[Saved entries]
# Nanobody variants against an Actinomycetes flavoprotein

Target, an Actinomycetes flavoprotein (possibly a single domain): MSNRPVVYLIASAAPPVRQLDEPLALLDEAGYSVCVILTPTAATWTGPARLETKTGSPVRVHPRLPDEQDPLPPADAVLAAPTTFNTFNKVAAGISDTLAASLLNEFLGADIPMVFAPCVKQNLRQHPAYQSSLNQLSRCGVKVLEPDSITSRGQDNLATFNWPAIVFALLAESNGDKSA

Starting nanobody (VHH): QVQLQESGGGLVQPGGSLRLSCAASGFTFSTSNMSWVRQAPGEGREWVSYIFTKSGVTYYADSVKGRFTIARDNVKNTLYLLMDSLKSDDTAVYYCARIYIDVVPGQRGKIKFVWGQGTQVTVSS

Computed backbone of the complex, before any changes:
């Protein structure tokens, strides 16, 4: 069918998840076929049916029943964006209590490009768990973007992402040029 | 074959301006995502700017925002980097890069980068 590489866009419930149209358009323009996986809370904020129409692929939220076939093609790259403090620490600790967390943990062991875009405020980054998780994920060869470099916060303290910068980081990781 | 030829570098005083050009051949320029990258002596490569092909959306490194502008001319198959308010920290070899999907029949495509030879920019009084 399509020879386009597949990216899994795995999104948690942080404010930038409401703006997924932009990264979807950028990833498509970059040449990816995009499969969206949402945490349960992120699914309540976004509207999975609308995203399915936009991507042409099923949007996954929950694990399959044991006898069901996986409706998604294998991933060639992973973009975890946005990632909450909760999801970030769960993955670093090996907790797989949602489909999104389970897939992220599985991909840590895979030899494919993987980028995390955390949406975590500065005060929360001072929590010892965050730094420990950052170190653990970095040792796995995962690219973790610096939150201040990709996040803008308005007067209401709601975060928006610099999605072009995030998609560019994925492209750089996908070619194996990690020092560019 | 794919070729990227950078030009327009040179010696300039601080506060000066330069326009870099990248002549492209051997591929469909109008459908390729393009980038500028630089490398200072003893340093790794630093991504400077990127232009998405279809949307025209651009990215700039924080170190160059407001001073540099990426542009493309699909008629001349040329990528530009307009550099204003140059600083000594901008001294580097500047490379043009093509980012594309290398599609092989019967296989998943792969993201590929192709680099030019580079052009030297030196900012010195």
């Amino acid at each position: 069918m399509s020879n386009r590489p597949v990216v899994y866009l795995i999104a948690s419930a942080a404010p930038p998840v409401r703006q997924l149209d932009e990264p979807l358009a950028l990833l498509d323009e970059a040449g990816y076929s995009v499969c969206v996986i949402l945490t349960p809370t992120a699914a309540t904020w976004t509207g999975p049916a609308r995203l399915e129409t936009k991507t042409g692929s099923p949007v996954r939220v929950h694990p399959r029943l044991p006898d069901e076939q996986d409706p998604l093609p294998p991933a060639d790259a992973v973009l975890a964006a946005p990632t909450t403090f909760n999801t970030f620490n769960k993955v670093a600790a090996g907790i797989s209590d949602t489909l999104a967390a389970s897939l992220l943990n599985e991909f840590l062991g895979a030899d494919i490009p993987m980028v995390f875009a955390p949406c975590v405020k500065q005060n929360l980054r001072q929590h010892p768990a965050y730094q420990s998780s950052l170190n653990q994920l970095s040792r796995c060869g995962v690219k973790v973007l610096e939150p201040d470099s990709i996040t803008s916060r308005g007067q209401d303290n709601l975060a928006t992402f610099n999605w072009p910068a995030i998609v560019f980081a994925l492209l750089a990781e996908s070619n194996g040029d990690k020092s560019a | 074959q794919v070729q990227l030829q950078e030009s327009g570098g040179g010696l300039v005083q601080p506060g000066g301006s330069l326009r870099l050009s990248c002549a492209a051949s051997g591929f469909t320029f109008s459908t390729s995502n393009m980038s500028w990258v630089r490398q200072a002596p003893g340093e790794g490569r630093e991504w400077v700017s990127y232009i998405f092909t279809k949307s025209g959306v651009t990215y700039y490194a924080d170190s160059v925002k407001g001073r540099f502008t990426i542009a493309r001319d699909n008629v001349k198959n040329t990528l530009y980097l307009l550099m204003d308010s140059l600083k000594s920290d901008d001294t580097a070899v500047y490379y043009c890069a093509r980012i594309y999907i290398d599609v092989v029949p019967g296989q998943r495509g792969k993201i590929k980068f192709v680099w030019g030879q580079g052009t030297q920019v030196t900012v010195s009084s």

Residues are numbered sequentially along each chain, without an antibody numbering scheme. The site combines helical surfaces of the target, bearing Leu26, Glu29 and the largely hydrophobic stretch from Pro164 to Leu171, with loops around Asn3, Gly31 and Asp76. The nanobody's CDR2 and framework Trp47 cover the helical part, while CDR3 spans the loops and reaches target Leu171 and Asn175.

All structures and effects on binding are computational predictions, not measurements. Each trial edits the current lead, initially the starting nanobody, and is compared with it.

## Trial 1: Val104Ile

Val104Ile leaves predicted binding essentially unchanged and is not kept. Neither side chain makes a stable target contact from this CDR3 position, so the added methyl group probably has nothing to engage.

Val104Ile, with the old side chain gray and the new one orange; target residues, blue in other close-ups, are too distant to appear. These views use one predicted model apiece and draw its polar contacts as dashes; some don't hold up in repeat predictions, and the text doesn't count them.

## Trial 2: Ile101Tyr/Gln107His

## What this task involves
Among the entries above, find the line with "Target, an Actinomycetes" and the line with "Computed backbone of"; give again exactly these two lines and all lines between them.

## Written solution
Target, an Actinomycetes flavoprotein (possibly a single domain): MSNRPVVYLIASAAPPVRQLDEPLALLDEAGYSVCVILTPTAATWTGPARLETKTGSPVRVHPRLPDEQDPLPPADAVLAAPTTFNTFNKVAAGISDTLAASLLNEFLGADIPMVFAPCVKQNLRQHPAYQSSLNQLSRCGVKVLEPDSITSRGQDNLATFNWPAIVFALLAESNGDKSA

Starting nanobody (VHH): QVQLQESGGGLVQPGGSLRLSCAASGFTFSTSNMSWVRQAPGEGREWVSYIFTKSGVTYYADSVKGRFTIARDNVKNTLYLLMDSLKSDDTAVYYCARIYIDVVPGQRGKIKFVWGQGTQVTVSS

Computed backbone of the complex, before any changes:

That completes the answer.